When equations were developed by University of Wisconsin researchers to estimate the quality of standing alfalfa, this opened the door for a quick evaluation that didn't require the time and expense of sending in a fresh sample to a forage lab. Many forage organizations and companies now provide PEAQ (predictive equations for alfalfa quality) sticks at little or no cost. A method to estimate standing forage quality based on alfalfa height for alfalfa-grass mixtures was developed at Cornell University. Though the PEAQ stick concept has been tested in several U.S. regions and is relatively simple to use, there is a defined procedure for using the stick that must be followed. This is an item that should be under the seat of every alfalfa grower's truck.
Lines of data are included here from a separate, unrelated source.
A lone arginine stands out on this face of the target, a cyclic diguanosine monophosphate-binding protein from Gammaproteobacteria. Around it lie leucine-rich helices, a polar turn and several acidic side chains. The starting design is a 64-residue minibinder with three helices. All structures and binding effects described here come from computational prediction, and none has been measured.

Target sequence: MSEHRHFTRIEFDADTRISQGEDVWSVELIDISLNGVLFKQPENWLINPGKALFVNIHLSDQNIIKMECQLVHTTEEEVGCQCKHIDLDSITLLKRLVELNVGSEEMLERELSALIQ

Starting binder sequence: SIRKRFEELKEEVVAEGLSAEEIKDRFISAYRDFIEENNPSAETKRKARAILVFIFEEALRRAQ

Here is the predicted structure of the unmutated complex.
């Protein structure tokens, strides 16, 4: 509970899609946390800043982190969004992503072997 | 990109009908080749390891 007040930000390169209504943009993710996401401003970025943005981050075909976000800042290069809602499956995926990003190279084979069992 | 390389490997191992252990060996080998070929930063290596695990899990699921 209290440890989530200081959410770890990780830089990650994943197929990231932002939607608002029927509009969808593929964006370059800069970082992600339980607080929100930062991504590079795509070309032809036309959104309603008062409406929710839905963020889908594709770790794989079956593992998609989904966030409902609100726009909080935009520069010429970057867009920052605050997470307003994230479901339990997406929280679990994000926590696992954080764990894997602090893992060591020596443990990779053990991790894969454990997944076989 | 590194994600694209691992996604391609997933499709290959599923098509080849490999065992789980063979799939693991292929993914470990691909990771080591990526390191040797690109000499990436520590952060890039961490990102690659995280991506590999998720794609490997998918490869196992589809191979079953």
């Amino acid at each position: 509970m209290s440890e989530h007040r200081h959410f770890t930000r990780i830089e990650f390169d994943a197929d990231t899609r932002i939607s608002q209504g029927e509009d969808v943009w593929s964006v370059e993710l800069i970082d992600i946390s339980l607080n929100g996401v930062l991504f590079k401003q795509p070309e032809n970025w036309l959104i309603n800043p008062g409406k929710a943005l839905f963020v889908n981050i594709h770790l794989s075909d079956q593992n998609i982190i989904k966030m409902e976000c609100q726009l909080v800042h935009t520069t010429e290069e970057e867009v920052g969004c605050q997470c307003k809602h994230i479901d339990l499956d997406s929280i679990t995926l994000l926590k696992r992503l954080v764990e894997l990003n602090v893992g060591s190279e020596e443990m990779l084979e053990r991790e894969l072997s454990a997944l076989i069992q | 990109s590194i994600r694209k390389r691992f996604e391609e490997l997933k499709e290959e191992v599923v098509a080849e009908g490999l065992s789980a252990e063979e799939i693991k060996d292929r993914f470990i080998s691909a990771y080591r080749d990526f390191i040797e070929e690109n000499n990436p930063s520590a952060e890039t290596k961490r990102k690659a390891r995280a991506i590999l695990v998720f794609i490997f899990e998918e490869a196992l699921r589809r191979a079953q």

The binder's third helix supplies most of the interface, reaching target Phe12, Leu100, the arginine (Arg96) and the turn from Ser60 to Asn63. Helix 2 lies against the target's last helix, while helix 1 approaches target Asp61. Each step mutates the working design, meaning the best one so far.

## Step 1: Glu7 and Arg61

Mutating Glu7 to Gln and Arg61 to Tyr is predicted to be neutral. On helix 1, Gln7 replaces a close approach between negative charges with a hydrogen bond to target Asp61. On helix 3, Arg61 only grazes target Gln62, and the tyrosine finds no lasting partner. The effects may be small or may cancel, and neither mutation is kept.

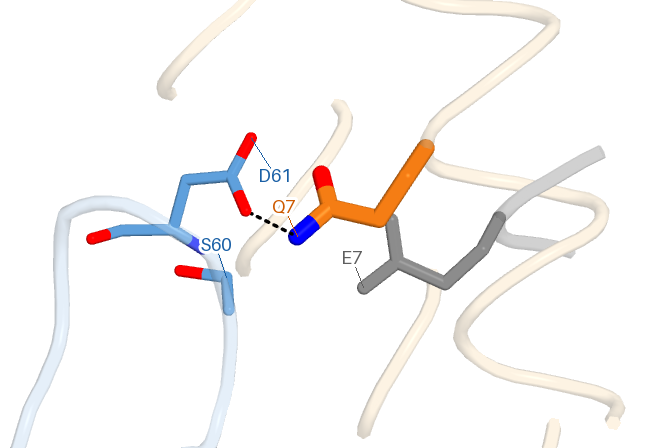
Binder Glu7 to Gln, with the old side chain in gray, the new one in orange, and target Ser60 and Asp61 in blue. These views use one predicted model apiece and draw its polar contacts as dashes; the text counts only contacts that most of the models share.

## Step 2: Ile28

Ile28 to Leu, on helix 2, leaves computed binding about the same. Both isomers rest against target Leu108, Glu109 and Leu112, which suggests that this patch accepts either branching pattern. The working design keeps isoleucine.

Rising plate meter or pasture stick
Estimating pasture forage yield is not particularly easy without a lot of practice, but either of these tools will help to develop a strategy for moving livestock from paddock to paddock. Pasture (or grazing) sticks are available in different states but may not be exactly the same because of predominant pasture species variation. One example can be found here. A rising plate meter offers the added benefit of a more direct density measurement. These can be homemade or more extravagant manufactured models.
Kernel processor evaluation
Properly processed corn silage is critical to maximize milk production. Several on-farm quick tests that allow for immediate harvester adjustments have been developed that entail very little cost. For the frugal at heart, one is simply the use of a 32-ounce cup. Several methods were discussed in a previous eHay Weekly article.
Hay sampling probe
Anyone in the business of buying, selling and/or feeding hay needs a good hay probe. Probes come in a variety of shapes and sizes and are powered by hand cranking, cordless drills and gas motors. How much you want to invest will depend on how often samples need to be taken (hand cranking can get old pretty fast). The National Forage Testing Association offers this list of hay probe vendors as a starting point to compare various options.
From sticks to shaker boxes to a good gram scale, a well-equipped forage tool belt can make you money or at least help keep you from losing money. The effectiveness and accuracy of results derived from the use of these items is contingent on recommended use procedures coupled with practice and experimentation.